26 Mart 2014 Çarşamba

‘Yaban’ mıyız ‘yamyam’ mıyız?

Levi-Stauss’un kendi kültürü ve toplumundaki adetlerden felsefi tartışmalara, mitik düşünce, örf ve adetlerden gündelik alışkanlıklara değindiği yazılarının bir toplamı Hepimiz Yamyamız.

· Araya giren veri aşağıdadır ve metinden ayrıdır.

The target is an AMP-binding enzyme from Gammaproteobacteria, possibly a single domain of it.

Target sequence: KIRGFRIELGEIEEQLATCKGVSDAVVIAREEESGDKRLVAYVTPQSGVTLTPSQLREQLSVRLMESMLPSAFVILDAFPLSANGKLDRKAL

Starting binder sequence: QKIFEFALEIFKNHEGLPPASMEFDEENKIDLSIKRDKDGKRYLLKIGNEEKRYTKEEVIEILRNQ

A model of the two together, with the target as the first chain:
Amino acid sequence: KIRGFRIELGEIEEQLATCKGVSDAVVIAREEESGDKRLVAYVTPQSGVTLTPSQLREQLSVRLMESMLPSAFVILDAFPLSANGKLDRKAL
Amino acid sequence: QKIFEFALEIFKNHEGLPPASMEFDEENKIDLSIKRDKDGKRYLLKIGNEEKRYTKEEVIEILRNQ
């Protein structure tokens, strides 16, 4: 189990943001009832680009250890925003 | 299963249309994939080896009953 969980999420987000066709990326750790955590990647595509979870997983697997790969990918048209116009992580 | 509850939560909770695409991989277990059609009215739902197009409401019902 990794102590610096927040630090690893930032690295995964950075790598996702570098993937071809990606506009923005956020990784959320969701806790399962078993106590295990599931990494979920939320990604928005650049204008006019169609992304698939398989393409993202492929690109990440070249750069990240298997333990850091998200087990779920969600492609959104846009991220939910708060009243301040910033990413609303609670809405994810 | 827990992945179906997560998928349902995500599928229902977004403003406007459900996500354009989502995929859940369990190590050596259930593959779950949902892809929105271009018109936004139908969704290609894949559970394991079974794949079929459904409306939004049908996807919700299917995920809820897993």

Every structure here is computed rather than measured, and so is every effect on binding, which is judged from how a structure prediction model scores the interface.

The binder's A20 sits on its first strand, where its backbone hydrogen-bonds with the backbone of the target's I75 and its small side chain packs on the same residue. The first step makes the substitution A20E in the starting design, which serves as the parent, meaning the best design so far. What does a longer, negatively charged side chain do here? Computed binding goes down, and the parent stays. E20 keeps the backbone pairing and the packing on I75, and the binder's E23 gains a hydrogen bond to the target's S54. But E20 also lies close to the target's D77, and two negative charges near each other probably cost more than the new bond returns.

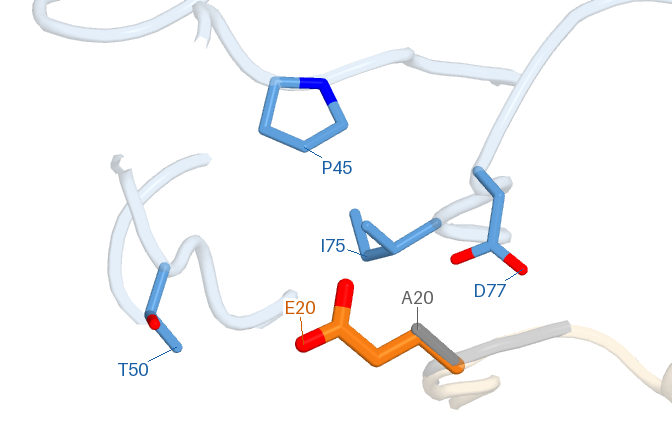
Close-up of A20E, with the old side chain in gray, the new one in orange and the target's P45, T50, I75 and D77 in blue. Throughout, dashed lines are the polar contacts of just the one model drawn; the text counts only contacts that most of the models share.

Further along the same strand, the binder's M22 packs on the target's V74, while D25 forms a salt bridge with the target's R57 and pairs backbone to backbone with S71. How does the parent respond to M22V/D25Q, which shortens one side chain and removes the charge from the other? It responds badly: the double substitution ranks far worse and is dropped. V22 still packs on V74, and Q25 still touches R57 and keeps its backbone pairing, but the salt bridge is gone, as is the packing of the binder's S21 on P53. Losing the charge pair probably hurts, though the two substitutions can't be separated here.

İsmi yapısalcılıkla ve antropolojide gerçekleştirdiği büyük devrimle anılan bir antropolog Claude Lévi-Strauss. Yaban Düşünce, Hüzünlü Dönenceler gibi kitaplarıyla öteden beri yakından tanınan düşünürün fikirlerinin temelini Ferdinand de Saussure’un modeli oluşturur. Saussure yapısal analizi, “ezeli evrensel insan gerçeklerinin” keşfedilmesinde bir yöntem olarak sunmaktadır. Saussure ‘dil’i bir yapı olarak ele almakla, yani dili kendi iç öğelerinin işleyişi bakımdan değerlendirmekle bu yöntemi geliştirmiştir. Levi-Strauss içinse, özellikle, evrensel insan gerçeklikleri, insan olma niteliği sayesinde bütün insanlar tarafından paylaşılır ve yapının her düzeyinde gözlemlenebilir. Levi-Strauss, kültürel alanı Saussure’ün yöntemiyle değerlendirmeye girişir. Tıpkı, bir göstergeler sistemi gibi ele alır kültür olgusunu. Peki, Claude Lévi-Strauss gibi “uzaktan bakma”yı tercih ettiğini açıklamış bir antropolog günlük bir gazeteye yazı yazacak olsaydı ortaya nasıl bir toplam çıkar? “Hepimiz Yamyamız” bu soruya verilmiş güzel bir cevap olarak duruyor elimizde. Kitap, Lévi-Strauss’un 1989-2000 yılları arasında İtalyan La Repubblica gazetesine yazdığı yazılardan oluşuyor. Yeri geldiğinde “deli dana” hastalığı veya Lady Diana’nın ölümü gibi güncel konulardan hareket eden bu yazılarda, bir yandan antropolojinin ana temaları ele alınıyor, bir yandan da modernliğin getirdiği “yeni” sorunlara daha geniş bir perspektiften bakılıyor. Lévi-Strauss’un duru bir dille kaleme aldığı konular arasında ilerleme ve ilkellik, mitik düşünce ve ensest yasağı üzerine görüşler, aile ve akrabalık ilişkileri, toplu yaşamın kökeni ve kadın cinselliği hakkındaki biyolojik spekülasyonlar üzerine eleştirel notlar, Noel kutlamalarının yaygınlaşmasının nedenleri veya yamyamlığın Batı’ya ait bir fantezi olup olmadığı gibi sorular, Poussin’in bir tablosu ile Amerika yerlilerinin mitosları arasındaki tematik ilişki yer alıyor.
Köşe yazarı filozof
Kitaba önsöz yazan Maurice Olender’e göre Lévi-Strauss her alışkanlığın, her inancın ya da örfün, “ne kadar acayip, sarsıcı, hatta başkaldırtıcı görünürse görünsün”, kendi bağlamı içinde açıklanabildiğini ileri sürüyor. 1992’de, Montaigne’in ölümünün 400. yılı vesilesiyle, antropologumuz, halen güncelliğini korumakta olan bir felsefi tartışmayı yeniden başlatıyor: “Bir yanda, tarihteki bütün toplumları eleştiriye tabi kılan ve rasyonel bir toplum ütopyası besleyen bir Aydınlanma felsefesi. Diğer yanda, bir kültürün farklı kültürleri yargılama hakkını kendinde görebilmesini sağlayacak her türlü mutlak kıstası reddeden rölativizm. Montaigne’den beri ve onu örnek alarak, bu çelişkiye bir çıkış aranmış durulmuştur.”